**WHAT YOU WILL DO**. Set down every entry once more, exactly as it appears.

**RECORDS SUPPLIED**.

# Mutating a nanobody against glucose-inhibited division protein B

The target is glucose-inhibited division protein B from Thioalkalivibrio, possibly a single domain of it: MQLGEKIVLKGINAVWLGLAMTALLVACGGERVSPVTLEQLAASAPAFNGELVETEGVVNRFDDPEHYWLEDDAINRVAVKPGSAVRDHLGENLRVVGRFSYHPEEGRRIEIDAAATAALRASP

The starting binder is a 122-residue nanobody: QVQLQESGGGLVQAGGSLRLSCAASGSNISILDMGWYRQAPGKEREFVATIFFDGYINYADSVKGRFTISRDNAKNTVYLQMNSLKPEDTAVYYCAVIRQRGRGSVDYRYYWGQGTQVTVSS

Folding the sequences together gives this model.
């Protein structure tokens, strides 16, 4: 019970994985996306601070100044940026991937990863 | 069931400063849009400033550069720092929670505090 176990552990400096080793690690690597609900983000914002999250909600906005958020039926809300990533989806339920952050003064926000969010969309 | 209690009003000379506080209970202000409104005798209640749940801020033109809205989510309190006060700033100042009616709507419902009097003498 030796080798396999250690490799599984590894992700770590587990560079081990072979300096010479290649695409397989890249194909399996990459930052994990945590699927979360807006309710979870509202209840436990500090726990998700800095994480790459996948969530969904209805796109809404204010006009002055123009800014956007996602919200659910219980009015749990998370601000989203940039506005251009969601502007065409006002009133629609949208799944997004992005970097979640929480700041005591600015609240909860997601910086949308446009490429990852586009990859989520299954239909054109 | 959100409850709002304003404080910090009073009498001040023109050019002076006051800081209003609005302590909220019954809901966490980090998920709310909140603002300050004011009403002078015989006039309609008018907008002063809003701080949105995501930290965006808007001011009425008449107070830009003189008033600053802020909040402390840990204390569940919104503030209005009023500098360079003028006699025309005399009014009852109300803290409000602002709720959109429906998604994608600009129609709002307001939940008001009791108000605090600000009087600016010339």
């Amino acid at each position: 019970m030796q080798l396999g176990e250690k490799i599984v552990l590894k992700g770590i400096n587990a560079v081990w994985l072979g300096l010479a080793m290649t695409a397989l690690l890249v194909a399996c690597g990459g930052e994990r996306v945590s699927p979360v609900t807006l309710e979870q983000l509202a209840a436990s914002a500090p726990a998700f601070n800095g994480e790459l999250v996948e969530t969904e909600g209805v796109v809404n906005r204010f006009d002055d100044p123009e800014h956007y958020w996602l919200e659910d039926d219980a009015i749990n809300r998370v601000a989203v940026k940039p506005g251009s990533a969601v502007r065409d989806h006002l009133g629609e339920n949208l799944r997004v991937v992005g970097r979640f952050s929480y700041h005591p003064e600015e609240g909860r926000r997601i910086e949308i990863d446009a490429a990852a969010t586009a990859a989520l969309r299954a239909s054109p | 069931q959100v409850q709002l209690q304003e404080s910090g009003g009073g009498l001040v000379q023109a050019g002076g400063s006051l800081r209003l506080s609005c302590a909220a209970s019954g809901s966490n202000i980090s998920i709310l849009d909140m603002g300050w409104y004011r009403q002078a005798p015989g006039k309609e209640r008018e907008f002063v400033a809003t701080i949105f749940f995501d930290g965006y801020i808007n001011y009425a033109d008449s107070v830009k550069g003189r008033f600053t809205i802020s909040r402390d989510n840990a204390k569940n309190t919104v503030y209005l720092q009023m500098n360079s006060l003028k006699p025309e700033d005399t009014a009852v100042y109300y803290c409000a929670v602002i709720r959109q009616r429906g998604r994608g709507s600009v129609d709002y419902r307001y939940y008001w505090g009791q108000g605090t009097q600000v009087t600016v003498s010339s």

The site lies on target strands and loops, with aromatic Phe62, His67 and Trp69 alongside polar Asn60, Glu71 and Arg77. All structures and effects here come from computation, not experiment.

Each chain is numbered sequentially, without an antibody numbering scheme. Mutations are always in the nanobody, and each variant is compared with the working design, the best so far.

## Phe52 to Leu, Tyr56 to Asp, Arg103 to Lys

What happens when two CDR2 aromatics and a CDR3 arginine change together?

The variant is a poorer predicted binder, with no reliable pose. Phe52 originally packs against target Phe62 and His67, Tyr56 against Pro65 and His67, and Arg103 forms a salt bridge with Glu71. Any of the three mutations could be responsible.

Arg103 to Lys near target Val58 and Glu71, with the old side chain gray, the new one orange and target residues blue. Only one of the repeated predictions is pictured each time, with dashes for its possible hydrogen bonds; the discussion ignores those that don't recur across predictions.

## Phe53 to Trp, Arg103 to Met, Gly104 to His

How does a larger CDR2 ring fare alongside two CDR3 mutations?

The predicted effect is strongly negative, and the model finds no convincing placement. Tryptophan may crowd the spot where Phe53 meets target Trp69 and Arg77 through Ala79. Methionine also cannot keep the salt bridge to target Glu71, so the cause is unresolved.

**EXERCISE RESPONSE**.
# Mutating a nanobody against glucose-inhibited division protein B

The target is glucose-inhibited division protein B from Thioalkalivibrio, possibly a single domain of it: MQLGEKIVLKGINAVWLGLAMTALLVACGGERVSPVTLEQLAASAPAFNGELVETEGVVNRFDDPEHYWLEDDAINRVAVKPGSAVRDHLGENLRVVGRFSYHPEEGRRIEIDAAATAALRASP

The starting binder is a 122-residue nanobody: QVQLQESGGGLVQAGGSLRLSCAASGSNISILDMGWYRQAPGKEREFVATIFFDGYINYADSVKGRFTISRDNAKNTVYLQMNSLKPEDTAVYYCAVIRQRGRGSVDYRYYWGQGTQVTVSS

Folding the sequences together gives this model.
């Protein structure tokens, strides 16, 4: 019970994985996306601070100044940026991937990863 | 069931400063849009400033550069720092929670505090 176990552990400096080793690690690597609900983000914002999250909600906005958020039926809300990533989806339920952050003064926000969010969309 | 209690009003000379506080209970202000409104005798209640749940801020033109809205989510309190006060700033100042009616709507419902009097003498 030796080798396999250690490799599984590894992700770590587990560079081990072979300096010479290649695409397989890249194909399996990459930052994990945590699927979360807006309710979870509202209840436990500090726990998700800095994480790459996948969530969904209805796109809404204010006009002055123009800014956007996602919200659910219980009015749990998370601000989203940039506005251009969601502007065409006002009133629609949208799944997004992005970097979640929480700041005591600015609240909860997601910086949308446009490429990852586009990859989520299954239909054109 | 959100409850709002304003404080910090009073009498001040023109050019002076006051800081209003609005302590909220019954809901966490980090998920709310909140603002300050004011009403002078015989006039309609008018907008002063809003701080949105995501930290965006808007001011009425008449107070830009003189008033600053802020909040402390840990204390569940919104503030209005009023500098360079003028006699025309005399009014009852109300803290409000602002709720959109429906998604994608600009129609709002307001939940008001009791108000605090600000009087600016010339």
């Amino acid at each position: 019970m030796q080798l396999g176990e250690k490799i599984v552990l590894k992700g770590i400096n587990a560079v081990w994985l072979g300096l010479a080793m290649t695409a397989l690690l890249v194909a399996c690597g990459g930052e994990r996306v945590s699927p979360v609900t807006l309710e979870q983000l509202a209840a436990s914002a500090p726990a998700f601070n800095g994480e790459l999250v996948e969530t969904e909600g209805v796109v809404n906005r204010f006009d002055d100044p123009e800014h956007y958020w996602l919200e659910d039926d219980a009015i749990n809300r998370v601000a989203v940026k940039p506005g251009s990533a969601v502007r065409d989806h006002l009133g629609e339920n949208l799944r997004v991937v992005g970097r979640f952050s929480y700041h005591p003064e600015e609240g909860r926000r997601i910086e949308i990863d446009a490429a990852a969010t586009a990859a989520l969309r299954a239909s054109p | 069931q959100v409850q709002l209690q304003e404080s910090g009003g009073g009498l001040v000379q023109a050019g002076g400063s006051l800081r209003l506080s609005c302590a909220a209970s019954g809901s966490n202000i980090s998920i709310l849009d909140m603002g300050w409104y004011r009403q002078a005798p015989g006039k309609e209640r008018e907008f002063v400033a809003t701080i949105f749940f995501d930290g965006y801020i808007n001011y009425a033109d008449s107070v830009k550069g003189r008033f600053t809205i802020s909040r402390d989510n840990a204390k569940n309190t919104v503030y209005l720092q009023m500098n360079s006060l003028k006699p025309e700033d005399t009014a009852v100042y109300y803290c409000a929670v602002i709720r959109q009616r429906g998604r994608g709507s600009v129609d709002y419902r307001y939940y008001w505090g009791q108000g605090t009097q600000v009087t600016v003498s010339s």

The site lies on target strands and loops, with aromatic Phe62, His67 and Trp69 alongside polar Asn60, Glu71 and Arg77. All structures and effects here come from computation, not experiment.

Each chain is numbered sequentially, without an antibody numbering scheme. Mutations are always in the nanobody, and each variant is compared with the working design, the best so far.

## Phe52 to Leu, Tyr56 to Asp, Arg103 to Lys

What happens when two CDR2 aromatics and a CDR3 arginine change together?

The variant is a poorer predicted binder, with no reliable pose. Phe52 originally packs against target Phe62 and His67, Tyr56 against Pro65 and His67, and Arg103 forms a salt bridge with Glu71. Any of the three mutations could be responsible.

Arg103 to Lys near target Val58 and Glu71, with the old side chain gray, the new one orange and target residues blue. Only one of the repeated predictions is pictured each time, with dashes for its possible hydrogen bonds; the discussion ignores those that don't recur across predictions.

## Phe53 to Trp, Arg103 to Met, Gly104 to His

How does a larger CDR2 ring fare alongside two CDR3 mutations?

The predicted effect is strongly negative, and the model finds no convincing placement. Tryptophan may crowd the spot where Phe53 meets target Trp69 and Arg77 through Ala79. Methionine also cannot keep the salt bridge to target Glu71, so the cause is unresolved.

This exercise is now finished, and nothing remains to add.